(EXERCISE AIM): Print each record below precisely, with every picture left out of the copy.

##########

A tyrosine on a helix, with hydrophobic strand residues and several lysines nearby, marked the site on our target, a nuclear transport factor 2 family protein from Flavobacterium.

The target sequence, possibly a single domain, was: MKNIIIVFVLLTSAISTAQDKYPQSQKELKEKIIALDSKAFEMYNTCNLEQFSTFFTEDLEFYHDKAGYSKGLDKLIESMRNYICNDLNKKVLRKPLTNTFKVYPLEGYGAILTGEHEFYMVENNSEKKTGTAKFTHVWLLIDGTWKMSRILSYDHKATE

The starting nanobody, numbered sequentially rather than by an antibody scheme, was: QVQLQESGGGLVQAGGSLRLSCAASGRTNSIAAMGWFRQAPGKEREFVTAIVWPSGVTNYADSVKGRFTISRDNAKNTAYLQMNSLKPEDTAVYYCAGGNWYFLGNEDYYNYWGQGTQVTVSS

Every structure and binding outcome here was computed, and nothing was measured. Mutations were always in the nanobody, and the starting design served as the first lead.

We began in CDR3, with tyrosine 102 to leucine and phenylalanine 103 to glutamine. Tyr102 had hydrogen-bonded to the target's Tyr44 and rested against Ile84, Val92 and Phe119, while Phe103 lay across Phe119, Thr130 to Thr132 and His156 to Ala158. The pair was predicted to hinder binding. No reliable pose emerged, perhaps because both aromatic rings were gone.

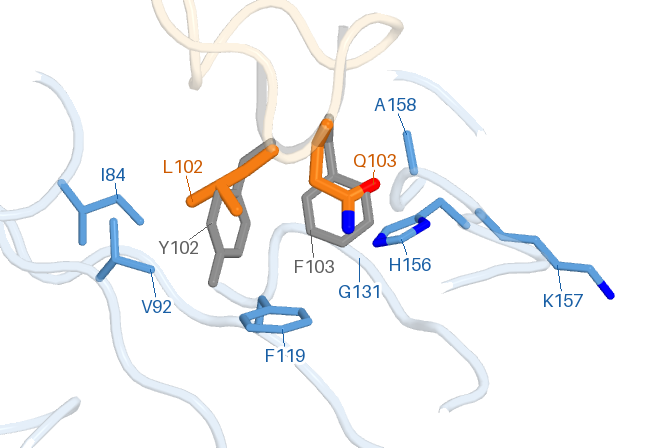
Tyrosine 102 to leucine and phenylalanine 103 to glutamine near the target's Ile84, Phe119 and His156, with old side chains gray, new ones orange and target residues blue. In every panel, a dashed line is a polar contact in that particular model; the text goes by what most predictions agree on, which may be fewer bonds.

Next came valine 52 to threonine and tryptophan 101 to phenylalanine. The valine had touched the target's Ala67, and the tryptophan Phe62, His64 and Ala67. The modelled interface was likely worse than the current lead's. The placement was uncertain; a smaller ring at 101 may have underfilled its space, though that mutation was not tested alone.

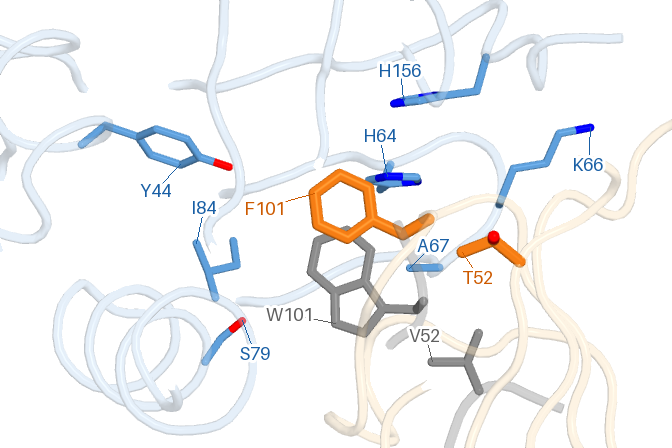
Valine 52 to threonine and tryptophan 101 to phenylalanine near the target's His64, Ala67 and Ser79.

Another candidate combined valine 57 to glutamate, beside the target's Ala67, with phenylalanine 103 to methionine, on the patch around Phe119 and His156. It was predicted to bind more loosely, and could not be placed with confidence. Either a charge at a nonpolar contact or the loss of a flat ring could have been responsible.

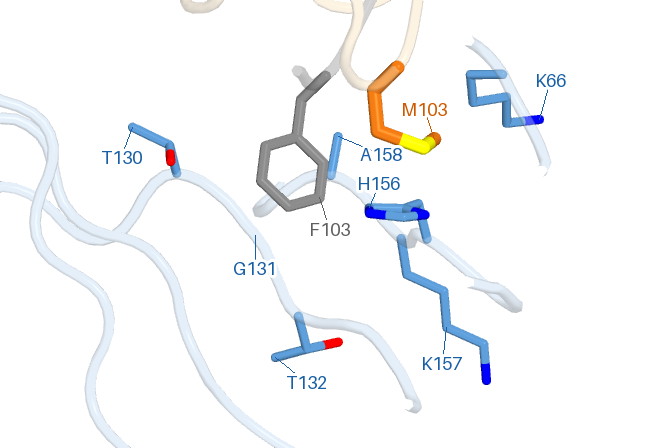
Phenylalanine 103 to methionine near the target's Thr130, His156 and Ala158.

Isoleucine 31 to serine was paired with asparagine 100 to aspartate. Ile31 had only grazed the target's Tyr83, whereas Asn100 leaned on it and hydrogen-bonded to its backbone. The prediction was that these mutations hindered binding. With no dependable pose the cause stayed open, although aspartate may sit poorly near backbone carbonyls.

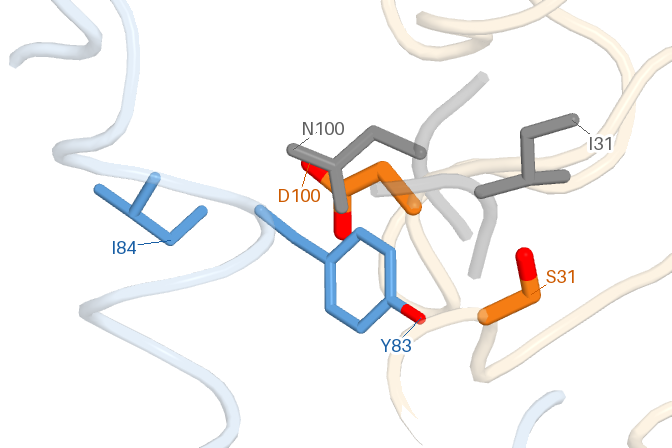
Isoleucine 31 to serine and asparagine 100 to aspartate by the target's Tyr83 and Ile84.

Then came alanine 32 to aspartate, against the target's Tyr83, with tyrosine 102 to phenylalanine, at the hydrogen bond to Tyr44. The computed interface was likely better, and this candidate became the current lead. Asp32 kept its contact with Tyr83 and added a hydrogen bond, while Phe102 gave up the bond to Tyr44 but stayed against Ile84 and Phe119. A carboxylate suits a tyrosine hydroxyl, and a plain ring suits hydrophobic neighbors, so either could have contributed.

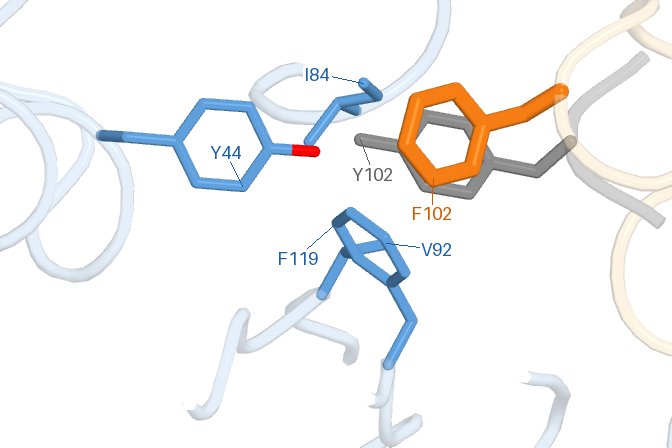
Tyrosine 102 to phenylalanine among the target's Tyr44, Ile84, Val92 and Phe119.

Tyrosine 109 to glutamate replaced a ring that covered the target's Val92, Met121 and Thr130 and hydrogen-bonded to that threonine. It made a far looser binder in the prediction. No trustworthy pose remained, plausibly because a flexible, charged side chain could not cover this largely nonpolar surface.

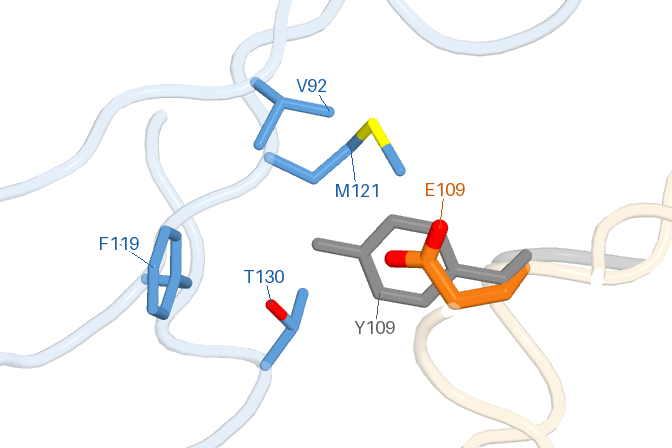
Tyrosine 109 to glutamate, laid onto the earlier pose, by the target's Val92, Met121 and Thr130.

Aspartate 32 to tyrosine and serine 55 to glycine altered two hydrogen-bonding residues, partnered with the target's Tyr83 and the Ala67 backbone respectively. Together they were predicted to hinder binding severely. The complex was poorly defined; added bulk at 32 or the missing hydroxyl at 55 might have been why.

##########

(REPLY TO THE TASK):
A tyrosine on a helix, with hydrophobic strand residues and several lysines nearby, marked the site on our target, a nuclear transport factor 2 family protein from Flavobacterium.

The target sequence, possibly a single domain, was: MKNIIIVFVLLTSAISTAQDKYPQSQKELKEKIIALDSKAFEMYNTCNLEQFSTFFTEDLEFYHDKAGYSKGLDKLIESMRNYICNDLNKKVLRKPLTNTFKVYPLEGYGAILTGEHEFYMVENNSEKKTGTAKFTHVWLLIDGTWKMSRILSYDHKATE

The starting nanobody, numbered sequentially rather than by an antibody scheme, was: QVQLQESGGGLVQAGGSLRLSCAASGRTNSIAAMGWFRQAPGKEREFVTAIVWPSGVTNYADSVKGRFTISRDNAKNTAYLQMNSLKPEDTAVYYCAGGNWYFLGNEDYYNYWGQGTQVTVSS

Every structure and binding outcome here was computed, and nothing was measured. Mutations were always in the nanobody, and the starting design served as the first lead.

We began in CDR3, with tyrosine 102 to leucine and phenylalanine 103 to glutamine. Tyr102 had hydrogen-bonded to the target's Tyr44 and rested against Ile84, Val92 and Phe119, while Phe103 lay across Phe119, Thr130 to Thr132 and His156 to Ala158. The pair was predicted to hinder binding. No reliable pose emerged, perhaps because both aromatic rings were gone.

Tyrosine 102 to leucine and phenylalanine 103 to glutamine near the target's Ile84, Phe119 and His156, with old side chains gray, new ones orange and target residues blue. In every panel, a dashed line is a polar contact in that particular model; the text goes by what most predictions agree on, which may be fewer bonds.

Next came valine 52 to threonine and tryptophan 101 to phenylalanine. The valine had touched the target's Ala67, and the tryptophan Phe62, His64 and Ala67. The modelled interface was likely worse than the current lead's. The placement was uncertain; a smaller ring at 101 may have underfilled its space, though that mutation was not tested alone.

Valine 52 to threonine and tryptophan 101 to phenylalanine near the target's His64, Ala67 and Ser79.

Another candidate combined valine 57 to glutamate, beside the target's Ala67, with phenylalanine 103 to methionine, on the patch around Phe119 and His156. It was predicted to bind more loosely, and could not be placed with confidence. Either a charge at a nonpolar contact or the loss of a flat ring could have been responsible.

Phenylalanine 103 to methionine near the target's Thr130, His156 and Ala158.

Isoleucine 31 to serine was paired with asparagine 100 to aspartate. Ile31 had only grazed the target's Tyr83, whereas Asn100 leaned on it and hydrogen-bonded to its backbone. The prediction was that these mutations hindered binding. With no dependable pose the cause stayed open, although aspartate may sit poorly near backbone carbonyls.

Isoleucine 31 to serine and asparagine 100 to aspartate by the target's Tyr83 and Ile84.

Then came alanine 32 to aspartate, against the target's Tyr83, with tyrosine 102 to phenylalanine, at the hydrogen bond to Tyr44. The computed interface was likely better, and this candidate became the current lead. Asp32 kept its contact with Tyr83 and added a hydrogen bond, while Phe102 gave up the bond to Tyr44 but stayed against Ile84 and Phe119. A carboxylate suits a tyrosine hydroxyl, and a plain ring suits hydrophobic neighbors, so either could have contributed.

Tyrosine 102 to phenylalanine among the target's Tyr44, Ile84, Val92 and Phe119.

Tyrosine 109 to glutamate replaced a ring that covered the target's Val92, Met121 and Thr130 and hydrogen-bonded to that threonine. It made a far looser binder in the prediction. No trustworthy pose remained, plausibly because a flexible, charged side chain could not cover this largely nonpolar surface.

Tyrosine 109 to glutamate, laid onto the earlier pose, by the target's Val92, Met121 and Thr130.

Aspartate 32 to tyrosine and serine 55 to glycine altered two hydrogen-bonding residues, partnered with the target's Tyr83 and the Ala67 backbone respectively. Together they were predicted to hinder binding severely. The complex was poorly defined; added bulk at 32 or the missing hydroxyl at 55 might have been why.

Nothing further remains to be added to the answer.